YOUR GOAL: Look through the entries below for the line with "User: What does LC Leu94Ile do?" and the line with "Folding the sequences", then give again exactly those two lines and all lines between them, minus the pictures.

=== Section Start ===

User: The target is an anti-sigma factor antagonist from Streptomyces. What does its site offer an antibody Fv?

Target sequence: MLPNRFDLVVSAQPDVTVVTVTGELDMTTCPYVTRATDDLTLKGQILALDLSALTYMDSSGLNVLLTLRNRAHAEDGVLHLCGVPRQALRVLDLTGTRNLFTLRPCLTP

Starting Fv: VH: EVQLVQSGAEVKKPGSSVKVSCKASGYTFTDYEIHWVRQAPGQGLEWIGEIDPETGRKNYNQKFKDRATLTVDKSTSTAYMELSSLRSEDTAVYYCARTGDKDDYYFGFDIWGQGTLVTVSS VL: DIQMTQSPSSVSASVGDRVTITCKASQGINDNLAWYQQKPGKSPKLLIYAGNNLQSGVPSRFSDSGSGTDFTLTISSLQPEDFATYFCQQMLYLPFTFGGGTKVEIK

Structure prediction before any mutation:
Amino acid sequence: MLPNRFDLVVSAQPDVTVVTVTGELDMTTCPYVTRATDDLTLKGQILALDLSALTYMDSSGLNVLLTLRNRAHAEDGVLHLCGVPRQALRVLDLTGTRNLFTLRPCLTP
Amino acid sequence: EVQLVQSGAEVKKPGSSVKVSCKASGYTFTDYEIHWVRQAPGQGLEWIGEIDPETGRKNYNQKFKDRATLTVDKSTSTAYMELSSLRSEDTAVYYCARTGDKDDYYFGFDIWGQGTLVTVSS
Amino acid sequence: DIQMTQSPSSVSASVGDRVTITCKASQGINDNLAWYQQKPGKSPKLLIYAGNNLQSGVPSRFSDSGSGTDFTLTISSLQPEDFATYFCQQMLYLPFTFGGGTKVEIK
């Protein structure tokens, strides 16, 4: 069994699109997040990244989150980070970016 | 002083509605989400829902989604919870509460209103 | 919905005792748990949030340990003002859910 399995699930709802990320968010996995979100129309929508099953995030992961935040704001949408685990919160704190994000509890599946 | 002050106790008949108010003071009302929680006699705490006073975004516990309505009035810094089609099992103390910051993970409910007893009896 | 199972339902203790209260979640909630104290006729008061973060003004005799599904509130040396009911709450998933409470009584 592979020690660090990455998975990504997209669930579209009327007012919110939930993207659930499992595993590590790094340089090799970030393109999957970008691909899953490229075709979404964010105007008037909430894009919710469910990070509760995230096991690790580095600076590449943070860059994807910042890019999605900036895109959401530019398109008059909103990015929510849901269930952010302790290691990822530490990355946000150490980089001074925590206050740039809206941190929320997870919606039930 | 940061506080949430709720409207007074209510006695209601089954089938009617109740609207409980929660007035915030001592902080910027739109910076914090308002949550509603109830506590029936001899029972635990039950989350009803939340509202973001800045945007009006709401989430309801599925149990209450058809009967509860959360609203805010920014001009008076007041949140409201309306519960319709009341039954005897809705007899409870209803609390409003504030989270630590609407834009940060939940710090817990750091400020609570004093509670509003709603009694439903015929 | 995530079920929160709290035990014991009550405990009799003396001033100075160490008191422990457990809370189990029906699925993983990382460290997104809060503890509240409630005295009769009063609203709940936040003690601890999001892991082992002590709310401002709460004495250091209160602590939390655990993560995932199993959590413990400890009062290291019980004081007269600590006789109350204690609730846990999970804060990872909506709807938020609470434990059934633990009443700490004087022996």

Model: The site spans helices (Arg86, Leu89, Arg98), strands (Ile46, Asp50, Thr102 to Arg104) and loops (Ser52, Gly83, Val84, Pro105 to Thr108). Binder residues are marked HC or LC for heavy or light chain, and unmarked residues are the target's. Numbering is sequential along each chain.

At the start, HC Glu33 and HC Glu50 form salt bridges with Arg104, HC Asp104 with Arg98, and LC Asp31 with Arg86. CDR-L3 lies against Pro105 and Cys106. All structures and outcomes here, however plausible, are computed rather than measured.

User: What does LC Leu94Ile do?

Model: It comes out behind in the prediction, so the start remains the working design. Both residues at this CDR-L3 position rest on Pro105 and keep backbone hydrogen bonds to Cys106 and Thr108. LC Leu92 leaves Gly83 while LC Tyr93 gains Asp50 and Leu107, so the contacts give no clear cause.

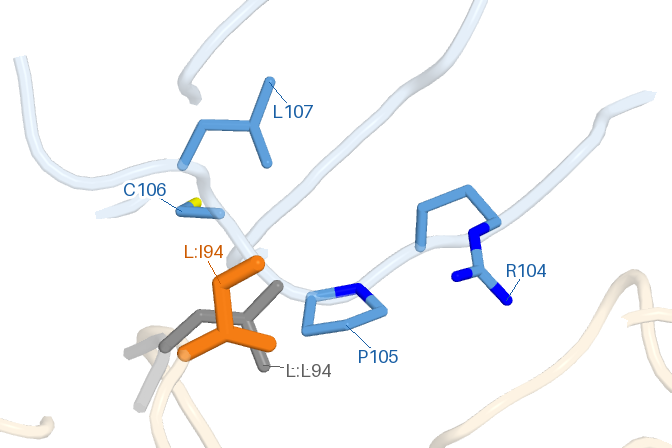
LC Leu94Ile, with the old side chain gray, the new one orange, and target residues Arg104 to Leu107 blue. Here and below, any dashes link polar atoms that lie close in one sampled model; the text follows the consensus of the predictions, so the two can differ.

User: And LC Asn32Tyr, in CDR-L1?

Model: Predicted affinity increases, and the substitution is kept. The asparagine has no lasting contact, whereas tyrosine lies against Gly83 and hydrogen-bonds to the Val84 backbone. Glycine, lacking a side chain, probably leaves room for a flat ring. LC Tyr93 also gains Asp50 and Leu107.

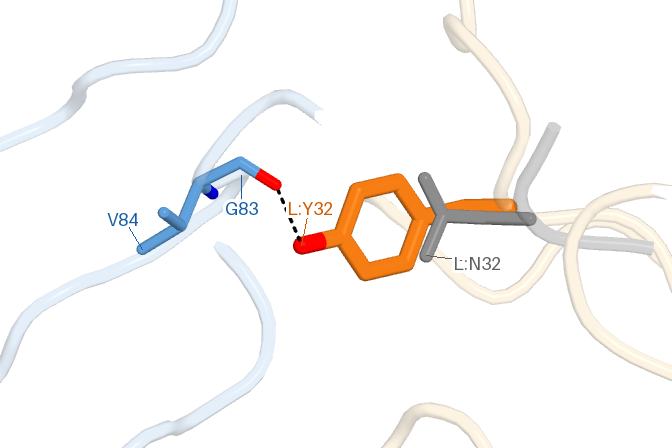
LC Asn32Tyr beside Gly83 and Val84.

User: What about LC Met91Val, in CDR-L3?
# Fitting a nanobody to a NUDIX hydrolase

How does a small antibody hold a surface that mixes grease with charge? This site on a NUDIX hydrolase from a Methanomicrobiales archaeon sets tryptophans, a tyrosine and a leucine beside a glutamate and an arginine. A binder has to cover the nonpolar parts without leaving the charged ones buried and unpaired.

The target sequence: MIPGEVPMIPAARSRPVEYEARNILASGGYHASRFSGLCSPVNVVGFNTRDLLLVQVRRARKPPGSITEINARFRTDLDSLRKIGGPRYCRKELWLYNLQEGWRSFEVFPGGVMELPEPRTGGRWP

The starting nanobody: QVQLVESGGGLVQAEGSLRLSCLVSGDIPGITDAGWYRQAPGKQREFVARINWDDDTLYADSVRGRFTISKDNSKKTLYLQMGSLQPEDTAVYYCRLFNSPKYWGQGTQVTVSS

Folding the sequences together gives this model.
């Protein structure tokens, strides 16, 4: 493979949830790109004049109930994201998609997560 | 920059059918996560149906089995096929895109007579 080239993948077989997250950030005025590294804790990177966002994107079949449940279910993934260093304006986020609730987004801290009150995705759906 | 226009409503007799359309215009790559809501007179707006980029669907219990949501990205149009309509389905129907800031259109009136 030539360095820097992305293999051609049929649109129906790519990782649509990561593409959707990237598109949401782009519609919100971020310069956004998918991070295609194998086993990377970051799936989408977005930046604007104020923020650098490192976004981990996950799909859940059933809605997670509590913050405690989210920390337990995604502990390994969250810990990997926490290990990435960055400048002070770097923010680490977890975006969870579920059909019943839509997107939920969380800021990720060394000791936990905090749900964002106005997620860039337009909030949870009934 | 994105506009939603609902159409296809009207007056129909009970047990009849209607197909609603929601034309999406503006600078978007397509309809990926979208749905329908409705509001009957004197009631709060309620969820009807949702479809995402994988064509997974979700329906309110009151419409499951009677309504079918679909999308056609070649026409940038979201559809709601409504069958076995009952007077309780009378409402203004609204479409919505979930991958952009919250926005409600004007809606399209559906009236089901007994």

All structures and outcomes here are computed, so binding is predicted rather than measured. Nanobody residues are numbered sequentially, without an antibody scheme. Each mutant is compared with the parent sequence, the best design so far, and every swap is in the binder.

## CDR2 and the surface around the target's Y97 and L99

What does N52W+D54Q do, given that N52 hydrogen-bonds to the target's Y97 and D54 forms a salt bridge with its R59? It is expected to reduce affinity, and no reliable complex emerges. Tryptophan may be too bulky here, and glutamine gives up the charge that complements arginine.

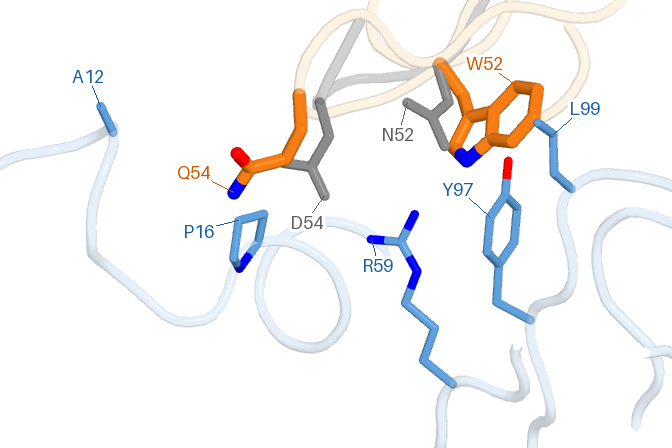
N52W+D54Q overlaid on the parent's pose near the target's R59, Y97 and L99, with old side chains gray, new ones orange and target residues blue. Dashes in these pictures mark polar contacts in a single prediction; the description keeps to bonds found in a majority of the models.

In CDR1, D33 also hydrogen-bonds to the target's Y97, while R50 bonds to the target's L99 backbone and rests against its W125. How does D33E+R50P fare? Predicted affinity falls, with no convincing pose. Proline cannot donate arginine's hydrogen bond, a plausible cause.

=== Section End ===

OUTPUT FOR THIS TASK:
User: What does LC Leu94Ile do?

Model: It comes out behind in the prediction, so the start remains the working design. Both residues at this CDR-L3 position rest on Pro105 and keep backbone hydrogen bonds to Cys106 and Thr108. LC Leu92 leaves Gly83 while LC Tyr93 gains Asp50 and Leu107, so the contacts give no clear cause.

LC Leu94Ile, with the old side chain gray, the new one orange, and target residues Arg104 to Leu107 blue. Here and below, any dashes link polar atoms that lie close in one sampled model; the text follows the consensus of the predictions, so the two can differ.

User: And LC Asn32Tyr, in CDR-L1?

Model: Predicted affinity increases, and the substitution is kept. The asparagine has no lasting contact, whereas tyrosine lies against Gly83 and hydrogen-bonds to the Val84 backbone. Glycine, lacking a side chain, probably leaves room for a flat ring. LC Tyr93 also gains Asp50 and Leu107.

LC Asn32Tyr beside Gly83 and Val84.

User: What about LC Met91Val, in CDR-L3?
# Fitting a nanobody to a NUDIX hydrolase

How does a small antibody hold a surface that mixes grease with charge? This site on a NUDIX hydrolase from a Methanomicrobiales archaeon sets tryptophans, a tyrosine and a leucine beside a glutamate and an arginine. A binder has to cover the nonpolar parts without leaving the charged ones buried and unpaired.

The target sequence: MIPGEVPMIPAARSRPVEYEARNILASGGYHASRFSGLCSPVNVVGFNTRDLLLVQVRRARKPPGSITEINARFRTDLDSLRKIGGPRYCRKELWLYNLQEGWRSFEVFPGGVMELPEPRTGGRWP

The starting nanobody: QVQLVESGGGLVQAEGSLRLSCLVSGDIPGITDAGWYRQAPGKQREFVARINWDDDTLYADSVRGRFTISKDNSKKTLYLQMGSLQPEDTAVYYCRLFNSPKYWGQGTQVTVSS

Folding the sequences together gives this model.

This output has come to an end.